- _Provided material_
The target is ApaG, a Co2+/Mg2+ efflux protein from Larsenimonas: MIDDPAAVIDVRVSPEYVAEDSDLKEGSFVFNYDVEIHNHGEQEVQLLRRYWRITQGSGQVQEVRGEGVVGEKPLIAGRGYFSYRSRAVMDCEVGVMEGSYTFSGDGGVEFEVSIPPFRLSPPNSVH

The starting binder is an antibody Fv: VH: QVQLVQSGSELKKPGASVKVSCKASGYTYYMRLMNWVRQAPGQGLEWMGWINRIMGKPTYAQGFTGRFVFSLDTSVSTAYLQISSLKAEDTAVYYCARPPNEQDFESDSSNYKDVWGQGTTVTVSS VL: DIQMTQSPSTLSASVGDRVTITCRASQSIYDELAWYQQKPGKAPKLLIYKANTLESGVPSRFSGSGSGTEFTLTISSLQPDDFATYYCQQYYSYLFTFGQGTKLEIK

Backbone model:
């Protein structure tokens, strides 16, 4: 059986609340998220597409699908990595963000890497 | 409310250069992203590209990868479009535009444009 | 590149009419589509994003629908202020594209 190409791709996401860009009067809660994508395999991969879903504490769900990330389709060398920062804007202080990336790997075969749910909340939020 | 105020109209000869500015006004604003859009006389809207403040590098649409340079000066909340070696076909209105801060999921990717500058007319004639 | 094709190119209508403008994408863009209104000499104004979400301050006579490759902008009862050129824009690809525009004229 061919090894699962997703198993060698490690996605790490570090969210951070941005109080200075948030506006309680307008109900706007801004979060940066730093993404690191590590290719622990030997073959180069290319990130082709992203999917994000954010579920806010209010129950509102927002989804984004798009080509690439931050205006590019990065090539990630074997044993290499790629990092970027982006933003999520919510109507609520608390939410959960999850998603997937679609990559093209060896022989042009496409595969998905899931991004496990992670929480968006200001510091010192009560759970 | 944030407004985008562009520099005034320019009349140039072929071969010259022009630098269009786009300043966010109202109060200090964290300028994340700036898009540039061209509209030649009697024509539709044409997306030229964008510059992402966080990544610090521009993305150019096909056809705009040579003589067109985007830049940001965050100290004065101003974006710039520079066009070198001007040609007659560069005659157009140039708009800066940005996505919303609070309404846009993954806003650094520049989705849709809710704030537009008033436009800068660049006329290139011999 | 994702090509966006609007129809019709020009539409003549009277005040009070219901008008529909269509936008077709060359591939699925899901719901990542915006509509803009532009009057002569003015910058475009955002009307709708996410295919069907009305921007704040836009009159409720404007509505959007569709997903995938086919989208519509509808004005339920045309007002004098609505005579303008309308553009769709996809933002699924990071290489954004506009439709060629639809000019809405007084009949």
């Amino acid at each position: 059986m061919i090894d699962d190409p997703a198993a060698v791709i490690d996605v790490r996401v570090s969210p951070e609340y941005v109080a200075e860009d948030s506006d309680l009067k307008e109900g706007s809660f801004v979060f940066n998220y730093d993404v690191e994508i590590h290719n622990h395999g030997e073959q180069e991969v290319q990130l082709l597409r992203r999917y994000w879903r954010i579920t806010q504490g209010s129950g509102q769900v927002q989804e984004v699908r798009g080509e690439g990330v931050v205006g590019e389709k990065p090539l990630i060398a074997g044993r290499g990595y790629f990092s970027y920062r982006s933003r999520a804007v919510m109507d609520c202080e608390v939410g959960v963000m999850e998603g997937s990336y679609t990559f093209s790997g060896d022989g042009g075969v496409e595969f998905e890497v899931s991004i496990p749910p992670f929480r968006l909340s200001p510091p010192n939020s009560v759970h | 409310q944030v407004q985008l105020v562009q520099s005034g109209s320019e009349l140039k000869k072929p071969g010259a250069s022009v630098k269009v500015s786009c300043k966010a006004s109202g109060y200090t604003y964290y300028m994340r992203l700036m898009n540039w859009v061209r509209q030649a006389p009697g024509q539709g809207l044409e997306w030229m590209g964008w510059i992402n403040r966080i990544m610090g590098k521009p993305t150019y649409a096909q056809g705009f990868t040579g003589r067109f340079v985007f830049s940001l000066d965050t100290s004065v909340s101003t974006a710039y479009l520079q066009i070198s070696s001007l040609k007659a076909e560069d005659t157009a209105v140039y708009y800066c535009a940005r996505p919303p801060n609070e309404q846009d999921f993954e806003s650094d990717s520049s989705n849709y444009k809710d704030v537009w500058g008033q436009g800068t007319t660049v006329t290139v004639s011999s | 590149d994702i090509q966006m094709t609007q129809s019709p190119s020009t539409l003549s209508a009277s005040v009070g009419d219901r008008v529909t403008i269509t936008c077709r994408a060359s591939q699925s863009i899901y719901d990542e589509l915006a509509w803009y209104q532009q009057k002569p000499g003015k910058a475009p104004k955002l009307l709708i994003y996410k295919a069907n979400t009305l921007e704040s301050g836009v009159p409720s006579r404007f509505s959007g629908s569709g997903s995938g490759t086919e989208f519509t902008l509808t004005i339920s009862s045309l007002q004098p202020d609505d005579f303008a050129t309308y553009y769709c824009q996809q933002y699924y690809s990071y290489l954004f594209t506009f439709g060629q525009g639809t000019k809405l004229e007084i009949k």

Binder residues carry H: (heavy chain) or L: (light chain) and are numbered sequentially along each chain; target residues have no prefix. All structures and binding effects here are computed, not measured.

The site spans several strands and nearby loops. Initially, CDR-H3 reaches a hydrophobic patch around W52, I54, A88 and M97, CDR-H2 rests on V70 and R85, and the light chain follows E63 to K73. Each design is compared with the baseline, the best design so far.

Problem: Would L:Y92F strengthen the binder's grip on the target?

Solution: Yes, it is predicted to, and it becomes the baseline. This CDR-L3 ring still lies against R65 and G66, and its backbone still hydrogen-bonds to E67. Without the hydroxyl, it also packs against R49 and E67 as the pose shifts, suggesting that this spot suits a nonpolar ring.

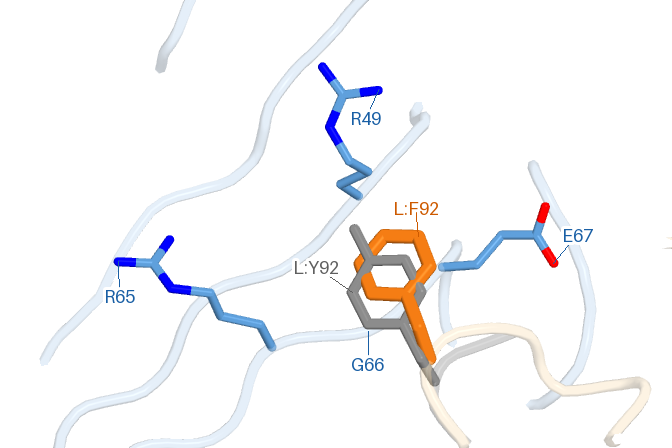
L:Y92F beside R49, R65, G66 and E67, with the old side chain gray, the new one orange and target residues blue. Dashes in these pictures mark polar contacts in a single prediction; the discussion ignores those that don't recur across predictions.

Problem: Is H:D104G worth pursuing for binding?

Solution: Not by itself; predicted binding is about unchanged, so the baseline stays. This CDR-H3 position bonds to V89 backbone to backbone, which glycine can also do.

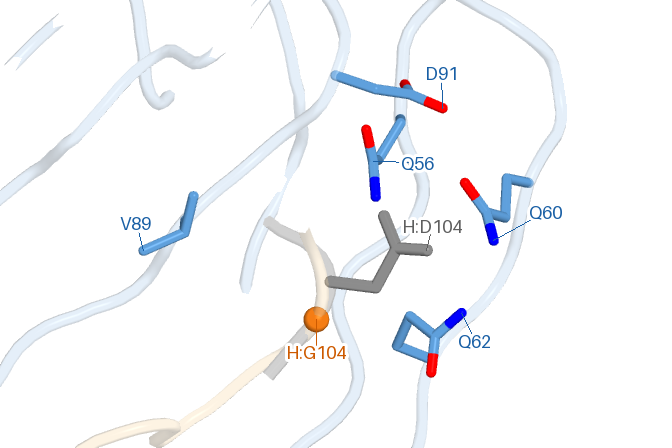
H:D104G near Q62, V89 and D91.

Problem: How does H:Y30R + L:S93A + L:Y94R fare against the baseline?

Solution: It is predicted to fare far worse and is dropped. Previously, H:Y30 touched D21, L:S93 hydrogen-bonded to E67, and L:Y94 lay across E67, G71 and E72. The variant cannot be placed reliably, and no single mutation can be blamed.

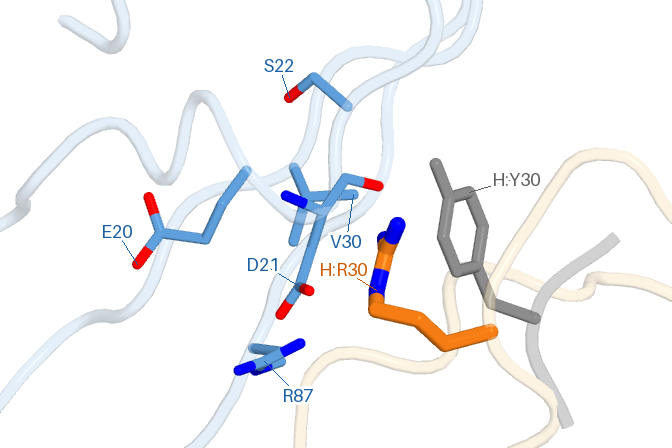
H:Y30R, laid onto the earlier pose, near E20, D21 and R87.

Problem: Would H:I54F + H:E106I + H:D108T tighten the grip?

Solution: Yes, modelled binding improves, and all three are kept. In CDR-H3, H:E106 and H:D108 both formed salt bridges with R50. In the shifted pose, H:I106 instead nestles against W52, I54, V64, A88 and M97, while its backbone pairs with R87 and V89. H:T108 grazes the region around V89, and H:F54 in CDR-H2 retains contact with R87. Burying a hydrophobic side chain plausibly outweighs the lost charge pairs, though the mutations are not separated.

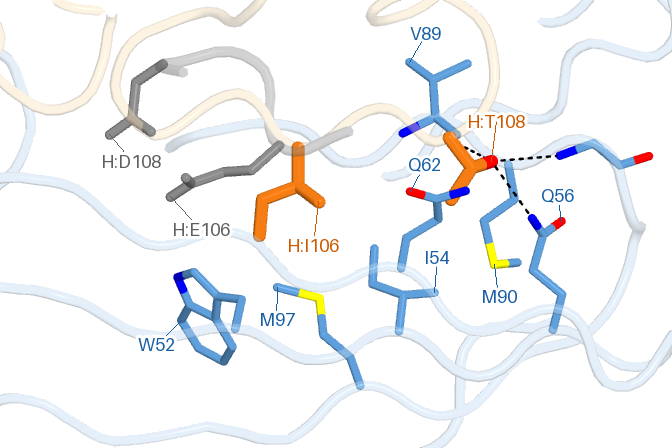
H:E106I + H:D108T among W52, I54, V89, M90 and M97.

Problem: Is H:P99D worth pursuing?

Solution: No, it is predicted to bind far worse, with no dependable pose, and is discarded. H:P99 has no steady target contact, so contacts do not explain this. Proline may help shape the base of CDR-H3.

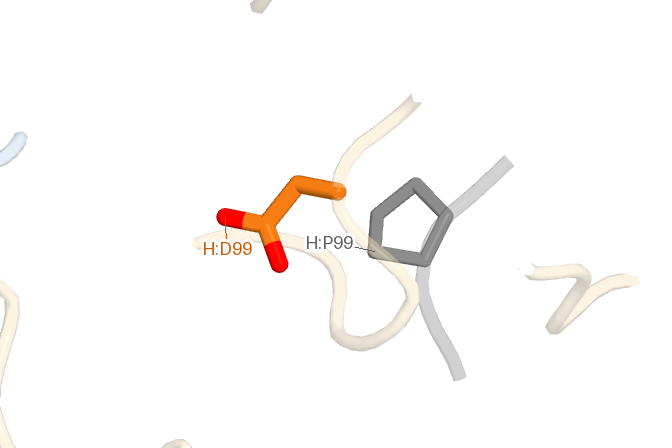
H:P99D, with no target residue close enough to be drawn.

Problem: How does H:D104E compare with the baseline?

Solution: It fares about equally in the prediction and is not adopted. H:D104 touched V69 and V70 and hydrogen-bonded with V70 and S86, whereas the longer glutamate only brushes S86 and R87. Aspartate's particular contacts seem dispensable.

- _Requirement_
With the pictures removed, write the listing out word for word.

- _Result of the exercise_
The target is ApaG, a Co2+/Mg2+ efflux protein from Larsenimonas: MIDDPAAVIDVRVSPEYVAEDSDLKEGSFVFNYDVEIHNHGEQEVQLLRRYWRITQGSGQVQEVRGEGVVGEKPLIAGRGYFSYRSRAVMDCEVGVMEGSYTFSGDGGVEFEVSIPPFRLSPPNSVH

The starting binder is an antibody Fv: VH: QVQLVQSGSELKKPGASVKVSCKASGYTYYMRLMNWVRQAPGQGLEWMGWINRIMGKPTYAQGFTGRFVFSLDTSVSTAYLQISSLKAEDTAVYYCARPPNEQDFESDSSNYKDVWGQGTTVTVSS VL: DIQMTQSPSTLSASVGDRVTITCRASQSIYDELAWYQQKPGKAPKLLIYKANTLESGVPSRFSGSGSGTEFTLTISSLQPDDFATYYCQQYYSYLFTFGQGTKLEIK

Backbone model:
């Protein structure tokens, strides 16, 4: 059986609340998220597409699908990595963000890497 | 409310250069992203590209990868479009535009444009 | 590149009419589509994003629908202020594209 190409791709996401860009009067809660994508395999991969879903504490769900990330389709060398920062804007202080990336790997075969749910909340939020 | 105020109209000869500015006004604003859009006389809207403040590098649409340079000066909340070696076909209105801060999921990717500058007319004639 | 094709190119209508403008994408863009209104000499104004979400301050006579490759902008009862050129824009690809525009004229 061919090894699962997703198993060698490690996605790490570090969210951070941005109080200075948030506006309680307008109900706007801004979060940066730093993404690191590590290719622990030997073959180069290319990130082709992203999917994000954010579920806010209010129950509102927002989804984004798009080509690439931050205006590019990065090539990630074997044993290499790629990092970027982006933003999520919510109507609520608390939410959960999850998603997937679609990559093209060896022989042009496409595969998905899931991004496990992670929480968006200001510091010192009560759970 | 944030407004985008562009520099005034320019009349140039072929071969010259022009630098269009786009300043966010109202109060200090964290300028994340700036898009540039061209509209030649009697024509539709044409997306030229964008510059992402966080990544610090521009993305150019096909056809705009040579003589067109985007830049940001965050100290004065101003974006710039520079066009070198001007040609007659560069005659157009140039708009800066940005996505919303609070309404846009993954806003650094520049989705849709809710704030537009008033436009800068660049006329290139011999 | 994702090509966006609007129809019709020009539409003549009277005040009070219901008008529909269509936008077709060359591939699925899901719901990542915006509509803009532009009057002569003015910058475009955002009307709708996410295919069907009305921007704040836009009159409720404007509505959007569709997903995938086919989208519509509808004005339920045309007002004098609505005579303008309308553009769709996809933002699924990071290489954004506009439709060629639809000019809405007084009949």
């Amino acid at each position: 059986m061919i090894d699962d190409p997703a198993a060698v791709i490690d996605v790490r996401v570090s969210p951070e609340y941005v109080a200075e860009d948030s506006d309680l009067k307008e109900g706007s809660f801004v979060f940066n998220y730093d993404v690191e994508i590590h290719n622990h395999g030997e073959q180069e991969v290319q990130l082709l597409r992203r999917y994000w879903r954010i579920t806010q504490g209010s129950g509102q769900v927002q989804e984004v699908r798009g080509e690439g990330v931050v205006g590019e389709k990065p090539l990630i060398a074997g044993r290499g990595y790629f990092s970027y920062r982006s933003r999520a804007v919510m109507d609520c202080e608390v939410g959960v963000m999850e998603g997937s990336y679609t990559f093209s790997g060896d022989g042009g075969v496409e595969f998905e890497v899931s991004i496990p749910p992670f929480r968006l909340s200001p510091p010192n939020s009560v759970h | 409310q944030v407004q985008l105020v562009q520099s005034g109209s320019e009349l140039k000869k072929p071969g010259a250069s022009v630098k269009v500015s786009c300043k966010a006004s109202g109060y200090t604003y964290y300028m994340r992203l700036m898009n540039w859009v061209r509209q030649a006389p009697g024509q539709g809207l044409e997306w030229m590209g964008w510059i992402n403040r966080i990544m610090g590098k521009p993305t150019y649409a096909q056809g705009f990868t040579g003589r067109f340079v985007f830049s940001l000066d965050t100290s004065v909340s101003t974006a710039y479009l520079q066009i070198s070696s001007l040609k007659a076909e560069d005659t157009a209105v140039y708009y800066c535009a940005r996505p919303p801060n609070e309404q846009d999921f993954e806003s650094d990717s520049s989705n849709y444009k809710d704030v537009w500058g008033q436009g800068t007319t660049v006329t290139v004639s011999s | 590149d994702i090509q966006m094709t609007q129809s019709p190119s020009t539409l003549s209508a009277s005040v009070g009419d219901r008008v529909t403008i269509t936008c077709r994408a060359s591939q699925s863009i899901y719901d990542e589509l915006a509509w803009y209104q532009q009057k002569p000499g003015k910058a475009p104004k955002l009307l709708i994003y996410k295919a069907n979400t009305l921007e704040s301050g836009v009159p409720s006579r404007f509505s959007g629908s569709g997903s995938g490759t086919e989208f519509t902008l509808t004005i339920s009862s045309l007002q004098p202020d609505d005579f303008a050129t309308y553009y769709c824009q996809q933002y699924y690809s990071y290489l954004f594209t506009f439709g060629q525009g639809t000019k809405l004229e007084i009949k």

Binder residues carry H: (heavy chain) or L: (light chain) and are numbered sequentially along each chain; target residues have no prefix. All structures and binding effects here are computed, not measured.

The site spans several strands and nearby loops. Initially, CDR-H3 reaches a hydrophobic patch around W52, I54, A88 and M97, CDR-H2 rests on V70 and R85, and the light chain follows E63 to K73. Each design is compared with the baseline, the best design so far.

Problem: Would L:Y92F strengthen the binder's grip on the target?

Solution: Yes, it is predicted to, and it becomes the baseline. This CDR-L3 ring still lies against R65 and G66, and its backbone still hydrogen-bonds to E67. Without the hydroxyl, it also packs against R49 and E67 as the pose shifts, suggesting that this spot suits a nonpolar ring.

L:Y92F beside R49, R65, G66 and E67, with the old side chain gray, the new one orange and target residues blue. Dashes in these pictures mark polar contacts in a single prediction; the discussion ignores those that don't recur across predictions.

Problem: Is H:D104G worth pursuing for binding?

Solution: Not by itself; predicted binding is about unchanged, so the baseline stays. This CDR-H3 position bonds to V89 backbone to backbone, which glycine can also do.

H:D104G near Q62, V89 and D91.

Problem: How does H:Y30R + L:S93A + L:Y94R fare against the baseline?

Solution: It is predicted to fare far worse and is dropped. Previously, H:Y30 touched D21, L:S93 hydrogen-bonded to E67, and L:Y94 lay across E67, G71 and E72. The variant cannot be placed reliably, and no single mutation can be blamed.

H:Y30R, laid onto the earlier pose, near E20, D21 and R87.

Problem: Would H:I54F + H:E106I + H:D108T tighten the grip?

Solution: Yes, modelled binding improves, and all three are kept. In CDR-H3, H:E106 and H:D108 both formed salt bridges with R50. In the shifted pose, H:I106 instead nestles against W52, I54, V64, A88 and M97, while its backbone pairs with R87 and V89. H:T108 grazes the region around V89, and H:F54 in CDR-H2 retains contact with R87. Burying a hydrophobic side chain plausibly outweighs the lost charge pairs, though the mutations are not separated.

H:E106I + H:D108T among W52, I54, V89, M90 and M97.

Problem: Is H:P99D worth pursuing?

Solution: No, it is predicted to bind far worse, with no dependable pose, and is discarded. H:P99 has no steady target contact, so contacts do not explain this. Proline may help shape the base of CDR-H3.

H:P99D, with no target residue close enough to be drawn.

Problem: How does H:D104E compare with the baseline?

Solution: It fares about equally in the prediction and is not adopted. H:D104 touched V69 and V70 and hydrogen-bonded with V70 and S86, whereas the longer glutamate only brushes S86 and R87. Aspartate's particular contacts seem dispensable.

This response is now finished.